## Work required
Ignoring every picture, transcribe the data in full as it stands.
---------------
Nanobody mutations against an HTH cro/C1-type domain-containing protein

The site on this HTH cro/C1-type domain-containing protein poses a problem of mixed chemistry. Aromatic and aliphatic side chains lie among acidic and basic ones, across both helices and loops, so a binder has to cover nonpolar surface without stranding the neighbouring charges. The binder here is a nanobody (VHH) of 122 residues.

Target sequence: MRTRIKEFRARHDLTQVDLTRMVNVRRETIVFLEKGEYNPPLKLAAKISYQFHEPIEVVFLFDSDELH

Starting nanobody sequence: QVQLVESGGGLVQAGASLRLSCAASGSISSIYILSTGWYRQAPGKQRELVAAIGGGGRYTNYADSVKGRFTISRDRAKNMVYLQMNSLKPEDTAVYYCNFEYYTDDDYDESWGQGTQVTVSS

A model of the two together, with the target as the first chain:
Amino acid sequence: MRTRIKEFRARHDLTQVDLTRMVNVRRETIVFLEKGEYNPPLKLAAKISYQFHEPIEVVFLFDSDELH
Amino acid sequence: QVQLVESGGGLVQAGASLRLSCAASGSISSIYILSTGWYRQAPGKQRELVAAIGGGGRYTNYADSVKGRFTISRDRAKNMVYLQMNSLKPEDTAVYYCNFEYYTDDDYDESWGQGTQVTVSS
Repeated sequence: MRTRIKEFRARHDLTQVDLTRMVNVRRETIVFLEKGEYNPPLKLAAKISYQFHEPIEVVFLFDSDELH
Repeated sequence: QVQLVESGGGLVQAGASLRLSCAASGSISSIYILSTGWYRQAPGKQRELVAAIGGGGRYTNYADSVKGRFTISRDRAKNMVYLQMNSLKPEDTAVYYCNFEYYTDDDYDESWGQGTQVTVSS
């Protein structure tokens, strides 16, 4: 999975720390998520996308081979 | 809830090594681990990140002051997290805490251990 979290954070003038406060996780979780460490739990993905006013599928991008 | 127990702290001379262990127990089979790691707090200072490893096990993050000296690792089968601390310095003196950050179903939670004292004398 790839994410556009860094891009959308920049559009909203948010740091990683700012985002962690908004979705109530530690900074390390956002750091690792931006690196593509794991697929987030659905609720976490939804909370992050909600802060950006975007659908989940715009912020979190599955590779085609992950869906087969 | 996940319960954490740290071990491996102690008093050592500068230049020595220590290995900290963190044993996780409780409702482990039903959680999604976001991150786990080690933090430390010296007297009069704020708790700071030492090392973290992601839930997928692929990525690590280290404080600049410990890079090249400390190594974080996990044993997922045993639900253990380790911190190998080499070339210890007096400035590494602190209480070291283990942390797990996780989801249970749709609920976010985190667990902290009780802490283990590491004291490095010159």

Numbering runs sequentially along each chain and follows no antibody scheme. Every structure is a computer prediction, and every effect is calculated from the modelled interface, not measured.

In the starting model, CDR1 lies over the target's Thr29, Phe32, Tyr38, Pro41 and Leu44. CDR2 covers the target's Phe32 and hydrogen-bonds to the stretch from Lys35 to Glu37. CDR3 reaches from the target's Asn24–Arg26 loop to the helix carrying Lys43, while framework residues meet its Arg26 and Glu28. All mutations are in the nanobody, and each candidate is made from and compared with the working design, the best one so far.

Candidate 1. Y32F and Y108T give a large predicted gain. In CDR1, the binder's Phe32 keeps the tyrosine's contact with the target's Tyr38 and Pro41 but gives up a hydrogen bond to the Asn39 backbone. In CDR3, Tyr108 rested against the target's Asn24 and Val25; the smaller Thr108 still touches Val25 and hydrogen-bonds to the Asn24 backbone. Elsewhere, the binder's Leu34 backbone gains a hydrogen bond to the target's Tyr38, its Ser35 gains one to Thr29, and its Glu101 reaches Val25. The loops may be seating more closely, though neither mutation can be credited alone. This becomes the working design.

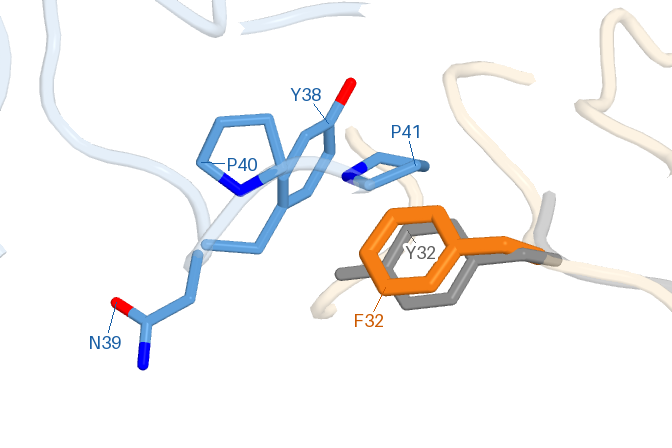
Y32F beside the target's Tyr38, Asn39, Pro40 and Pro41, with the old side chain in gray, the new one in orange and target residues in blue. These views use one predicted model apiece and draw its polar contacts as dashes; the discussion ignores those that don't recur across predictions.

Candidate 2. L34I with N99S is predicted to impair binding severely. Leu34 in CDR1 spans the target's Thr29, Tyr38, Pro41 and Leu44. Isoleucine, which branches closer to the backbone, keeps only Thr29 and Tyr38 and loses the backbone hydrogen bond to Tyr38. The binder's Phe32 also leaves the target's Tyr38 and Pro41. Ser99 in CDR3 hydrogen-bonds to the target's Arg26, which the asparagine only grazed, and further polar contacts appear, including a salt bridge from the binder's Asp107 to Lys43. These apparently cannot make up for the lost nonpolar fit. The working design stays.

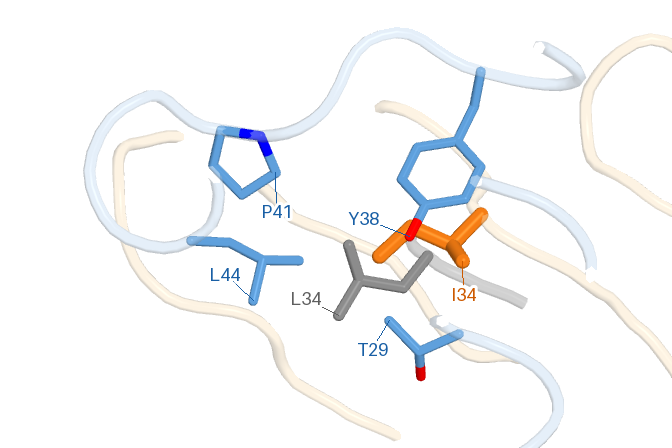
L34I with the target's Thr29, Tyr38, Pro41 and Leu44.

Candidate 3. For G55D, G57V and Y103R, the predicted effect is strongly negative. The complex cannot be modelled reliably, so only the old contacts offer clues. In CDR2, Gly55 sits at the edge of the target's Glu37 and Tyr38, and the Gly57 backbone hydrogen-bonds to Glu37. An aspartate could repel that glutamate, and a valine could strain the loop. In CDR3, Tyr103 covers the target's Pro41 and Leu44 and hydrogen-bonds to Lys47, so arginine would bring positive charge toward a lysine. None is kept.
---------------
## Solution
Nanobody mutations against an HTH cro/C1-type domain-containing protein

The site on this HTH cro/C1-type domain-containing protein poses a problem of mixed chemistry. Aromatic and aliphatic side chains lie among acidic and basic ones, across both helices and loops, so a binder has to cover nonpolar surface without stranding the neighbouring charges. The binder here is a nanobody (VHH) of 122 residues.

Target sequence: MRTRIKEFRARHDLTQVDLTRMVNVRRETIVFLEKGEYNPPLKLAAKISYQFHEPIEVVFLFDSDELH

Starting nanobody sequence: QVQLVESGGGLVQAGASLRLSCAASGSISSIYILSTGWYRQAPGKQRELVAAIGGGGRYTNYADSVKGRFTISRDRAKNMVYLQMNSLKPEDTAVYYCNFEYYTDDDYDESWGQGTQVTVSS

A model of the two together, with the target as the first chain:
Amino acid sequence: MRTRIKEFRARHDLTQVDLTRMVNVRRETIVFLEKGEYNPPLKLAAKISYQFHEPIEVVFLFDSDELH
Amino acid sequence: QVQLVESGGGLVQAGASLRLSCAASGSISSIYILSTGWYRQAPGKQRELVAAIGGGGRYTNYADSVKGRFTISRDRAKNMVYLQMNSLKPEDTAVYYCNFEYYTDDDYDESWGQGTQVTVSS
Repeated sequence: MRTRIKEFRARHDLTQVDLTRMVNVRRETIVFLEKGEYNPPLKLAAKISYQFHEPIEVVFLFDSDELH
Repeated sequence: QVQLVESGGGLVQAGASLRLSCAASGSISSIYILSTGWYRQAPGKQRELVAAIGGGGRYTNYADSVKGRFTISRDRAKNMVYLQMNSLKPEDTAVYYCNFEYYTDDDYDESWGQGTQVTVSS
């Protein structure tokens, strides 16, 4: 999975720390998520996308081979 | 809830090594681990990140002051997290805490251990 979290954070003038406060996780979780460490739990993905006013599928991008 | 127990702290001379262990127990089979790691707090200072490893096990993050000296690792089968601390310095003196950050179903939670004292004398 790839994410556009860094891009959308920049559009909203948010740091990683700012985002962690908004979705109530530690900074390390956002750091690792931006690196593509794991697929987030659905609720976490939804909370992050909600802060950006975007659908989940715009912020979190599955590779085609992950869906087969 | 996940319960954490740290071990491996102690008093050592500068230049020595220590290995900290963190044993996780409780409702482990039903959680999604976001991150786990080690933090430390010296007297009069704020708790700071030492090392973290992601839930997928692929990525690590280290404080600049410990890079090249400390190594974080996990044993997922045993639900253990380790911190190998080499070339210890007096400035590494602190209480070291283990942390797990996780989801249970749709609920976010985190667990902290009780802490283990590491004291490095010159």

Numbering runs sequentially along each chain and follows no antibody scheme. Every structure is a computer prediction, and every effect is calculated from the modelled interface, not measured.

In the starting model, CDR1 lies over the target's Thr29, Phe32, Tyr38, Pro41 and Leu44. CDR2 covers the target's Phe32 and hydrogen-bonds to the stretch from Lys35 to Glu37. CDR3 reaches from the target's Asn24–Arg26 loop to the helix carrying Lys43, while framework residues meet its Arg26 and Glu28. All mutations are in the nanobody, and each candidate is made from and compared with the working design, the best one so far.

Candidate 1. Y32F and Y108T give a large predicted gain. In CDR1, the binder's Phe32 keeps the tyrosine's contact with the target's Tyr38 and Pro41 but gives up a hydrogen bond to the Asn39 backbone. In CDR3, Tyr108 rested against the target's Asn24 and Val25; the smaller Thr108 still touches Val25 and hydrogen-bonds to the Asn24 backbone. Elsewhere, the binder's Leu34 backbone gains a hydrogen bond to the target's Tyr38, its Ser35 gains one to Thr29, and its Glu101 reaches Val25. The loops may be seating more closely, though neither mutation can be credited alone. This becomes the working design.

Y32F beside the target's Tyr38, Asn39, Pro40 and Pro41, with the old side chain in gray, the new one in orange and target residues in blue. These views use one predicted model apiece and draw its polar contacts as dashes; the discussion ignores those that don't recur across predictions.

Candidate 2. L34I with N99S is predicted to impair binding severely. Leu34 in CDR1 spans the target's Thr29, Tyr38, Pro41 and Leu44. Isoleucine, which branches closer to the backbone, keeps only Thr29 and Tyr38 and loses the backbone hydrogen bond to Tyr38. The binder's Phe32 also leaves the target's Tyr38 and Pro41. Ser99 in CDR3 hydrogen-bonds to the target's Arg26, which the asparagine only grazed, and further polar contacts appear, including a salt bridge from the binder's Asp107 to Lys43. These apparently cannot make up for the lost nonpolar fit. The working design stays.

L34I with the target's Thr29, Tyr38, Pro41 and Leu44.

Candidate 3. For G55D, G57V and Y103R, the predicted effect is strongly negative. The complex cannot be modelled reliably, so only the old contacts offer clues. In CDR2, Gly55 sits at the edge of the target's Glu37 and Tyr38, and the Gly57 backbone hydrogen-bonds to Glu37. An aspartate could repel that glutamate, and a valine could strain the loop. In CDR3, Tyr103 covers the target's Pro41 and Leu44 and hydrogen-bonds to Lys47, so arginine would bring positive charge toward a lysine. None is kept.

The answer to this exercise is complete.